This thesis focuses on the development of a machine learning-based 3D computer vision system that can represent complex 3D shapes and scenes with a group of simple geometric primitives. The proposed system is a multi-stage process that utilizes a learning-based Hierarchical Gaussian Mixture Model (HGMM) as the shape representation, which is then taken as the input into the primitive detection module. The proposed computer vision system requires no supervision while training and is able to provide accurate and robust approximations of 3D shapes via a set of simple geometric primitives, such as cuboids, planes, or spheres. This significantly reduces the memory footprint while keeping a meaningful and discriminative representation of the original model.
The primitive detection system pipeline involves two sequential stages. The first stage involves the training and post-processing of the HGMM data representation. Firstly, it is shown that the Expectation Maximization (EM) algorithm requires a scenario-specific initialization method to succeed. To solve this problem, a learning-based neural network is used to generate meaningful and discriminative HGMMs without the need for an initial condition. An adaptive modelling module utilizing the Non-maximum Suppression (NMS) algorithm is developed as a post-processing technique to detect and eliminate overlapping mixture components and hence reduce the number of required parameters for a more lightweight representation.

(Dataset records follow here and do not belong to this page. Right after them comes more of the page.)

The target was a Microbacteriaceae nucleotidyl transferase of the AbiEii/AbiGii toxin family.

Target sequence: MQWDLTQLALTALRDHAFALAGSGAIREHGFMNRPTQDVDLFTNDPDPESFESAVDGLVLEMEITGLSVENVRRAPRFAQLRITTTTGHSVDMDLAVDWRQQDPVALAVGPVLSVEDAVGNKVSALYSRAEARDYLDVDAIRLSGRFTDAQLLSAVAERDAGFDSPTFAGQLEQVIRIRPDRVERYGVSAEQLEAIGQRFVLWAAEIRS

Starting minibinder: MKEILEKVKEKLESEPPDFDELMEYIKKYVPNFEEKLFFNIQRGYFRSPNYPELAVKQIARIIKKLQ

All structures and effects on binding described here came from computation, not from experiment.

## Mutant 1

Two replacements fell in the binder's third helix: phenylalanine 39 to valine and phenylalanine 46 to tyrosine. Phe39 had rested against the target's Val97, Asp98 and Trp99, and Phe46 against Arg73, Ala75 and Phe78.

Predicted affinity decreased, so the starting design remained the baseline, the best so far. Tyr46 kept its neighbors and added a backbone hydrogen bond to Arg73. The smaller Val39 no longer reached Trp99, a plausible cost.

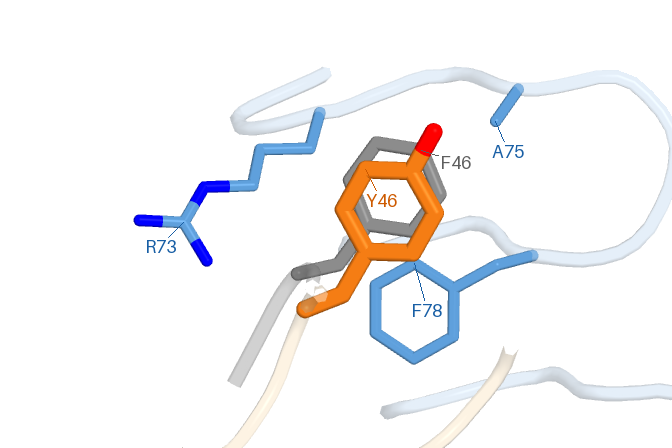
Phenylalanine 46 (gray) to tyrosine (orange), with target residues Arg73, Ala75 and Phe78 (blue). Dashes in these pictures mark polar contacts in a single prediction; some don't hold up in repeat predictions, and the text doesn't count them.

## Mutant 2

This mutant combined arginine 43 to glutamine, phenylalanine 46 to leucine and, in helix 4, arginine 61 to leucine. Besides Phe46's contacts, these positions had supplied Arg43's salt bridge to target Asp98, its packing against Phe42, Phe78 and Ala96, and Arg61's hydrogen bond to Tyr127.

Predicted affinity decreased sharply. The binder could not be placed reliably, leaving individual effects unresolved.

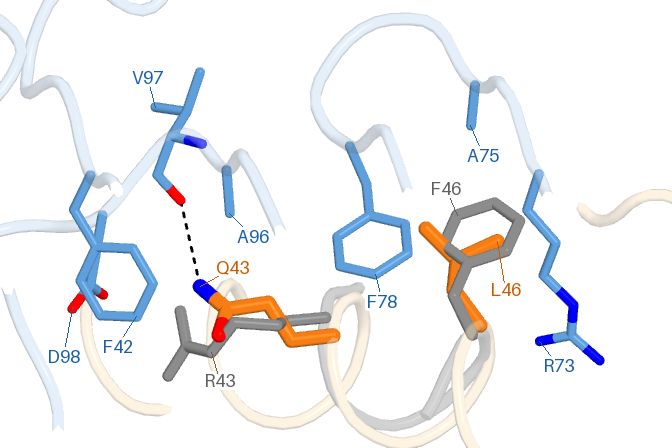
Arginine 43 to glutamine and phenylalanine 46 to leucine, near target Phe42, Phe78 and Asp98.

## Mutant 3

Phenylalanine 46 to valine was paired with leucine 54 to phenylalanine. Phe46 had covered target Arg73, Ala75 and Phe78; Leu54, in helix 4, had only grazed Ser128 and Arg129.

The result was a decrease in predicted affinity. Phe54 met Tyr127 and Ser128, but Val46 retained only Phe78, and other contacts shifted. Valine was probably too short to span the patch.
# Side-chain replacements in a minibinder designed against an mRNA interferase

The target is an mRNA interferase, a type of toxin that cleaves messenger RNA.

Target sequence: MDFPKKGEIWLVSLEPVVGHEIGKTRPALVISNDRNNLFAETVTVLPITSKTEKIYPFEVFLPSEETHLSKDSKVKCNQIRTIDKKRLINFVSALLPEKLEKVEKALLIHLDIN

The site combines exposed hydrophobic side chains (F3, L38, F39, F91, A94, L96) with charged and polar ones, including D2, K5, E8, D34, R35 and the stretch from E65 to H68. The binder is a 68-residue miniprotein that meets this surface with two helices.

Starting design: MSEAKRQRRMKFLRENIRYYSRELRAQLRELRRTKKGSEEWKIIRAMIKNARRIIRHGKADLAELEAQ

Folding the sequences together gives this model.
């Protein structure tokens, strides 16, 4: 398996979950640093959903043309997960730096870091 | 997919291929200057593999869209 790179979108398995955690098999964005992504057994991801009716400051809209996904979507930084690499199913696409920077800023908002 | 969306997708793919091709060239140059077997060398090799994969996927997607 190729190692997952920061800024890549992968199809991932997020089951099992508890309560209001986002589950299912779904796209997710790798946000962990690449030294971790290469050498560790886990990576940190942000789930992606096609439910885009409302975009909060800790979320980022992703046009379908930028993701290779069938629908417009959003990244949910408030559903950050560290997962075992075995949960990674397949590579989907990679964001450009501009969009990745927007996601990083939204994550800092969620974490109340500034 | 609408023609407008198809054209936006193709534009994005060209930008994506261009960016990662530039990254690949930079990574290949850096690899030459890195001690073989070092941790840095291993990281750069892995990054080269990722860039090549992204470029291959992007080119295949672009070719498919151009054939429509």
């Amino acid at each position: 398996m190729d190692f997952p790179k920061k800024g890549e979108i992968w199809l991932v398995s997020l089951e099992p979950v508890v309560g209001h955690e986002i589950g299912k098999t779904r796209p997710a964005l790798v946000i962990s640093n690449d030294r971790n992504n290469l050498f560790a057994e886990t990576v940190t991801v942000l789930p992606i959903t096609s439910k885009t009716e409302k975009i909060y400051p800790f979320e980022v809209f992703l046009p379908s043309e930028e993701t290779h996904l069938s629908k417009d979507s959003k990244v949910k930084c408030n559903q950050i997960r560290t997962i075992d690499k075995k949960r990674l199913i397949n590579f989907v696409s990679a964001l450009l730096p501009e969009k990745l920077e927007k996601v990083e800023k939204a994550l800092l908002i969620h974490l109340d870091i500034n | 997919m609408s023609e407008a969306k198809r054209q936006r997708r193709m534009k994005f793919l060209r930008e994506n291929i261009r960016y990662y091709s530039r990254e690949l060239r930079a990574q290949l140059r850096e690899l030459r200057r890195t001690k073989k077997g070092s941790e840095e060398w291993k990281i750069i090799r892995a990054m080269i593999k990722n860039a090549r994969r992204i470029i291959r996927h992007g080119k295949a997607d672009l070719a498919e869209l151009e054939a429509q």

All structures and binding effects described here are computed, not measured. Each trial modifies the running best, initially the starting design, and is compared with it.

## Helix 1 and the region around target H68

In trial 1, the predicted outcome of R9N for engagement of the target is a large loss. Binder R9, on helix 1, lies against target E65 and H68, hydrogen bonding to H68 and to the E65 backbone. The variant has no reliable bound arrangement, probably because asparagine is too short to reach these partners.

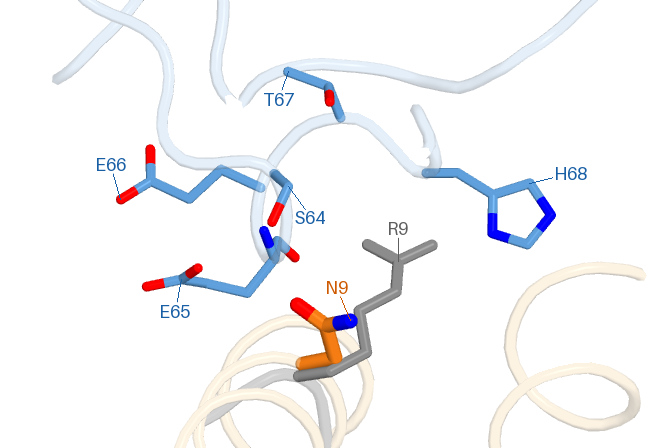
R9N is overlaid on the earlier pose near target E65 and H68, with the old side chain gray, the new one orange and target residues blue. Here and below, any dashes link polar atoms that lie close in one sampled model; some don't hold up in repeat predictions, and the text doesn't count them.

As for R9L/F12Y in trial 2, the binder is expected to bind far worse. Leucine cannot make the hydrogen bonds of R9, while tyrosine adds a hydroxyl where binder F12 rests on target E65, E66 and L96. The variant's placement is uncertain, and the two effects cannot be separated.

For the second stage, a statistical primitive fitting module is applied to fit geometric primitives to the input point cloud based on the estimated HGMM. Then, a primitive alignment and merging algorithm is designed to locate and combine primitive segments that originally belong to a larger primitive model. This allows for a cleaner and more discriminative detection result. Finally, experiments are conducted to evaluate the performance of deep learning-based HGMM and the primitive detection results with the EM-based HGMMs as the baseline.
The proposed system is able to provide a visual abstraction of the original 3D shapes with parameterized and simplified geometry format, which can later be applied in real-world applications such as 3D rendering, robot simulation, and game development.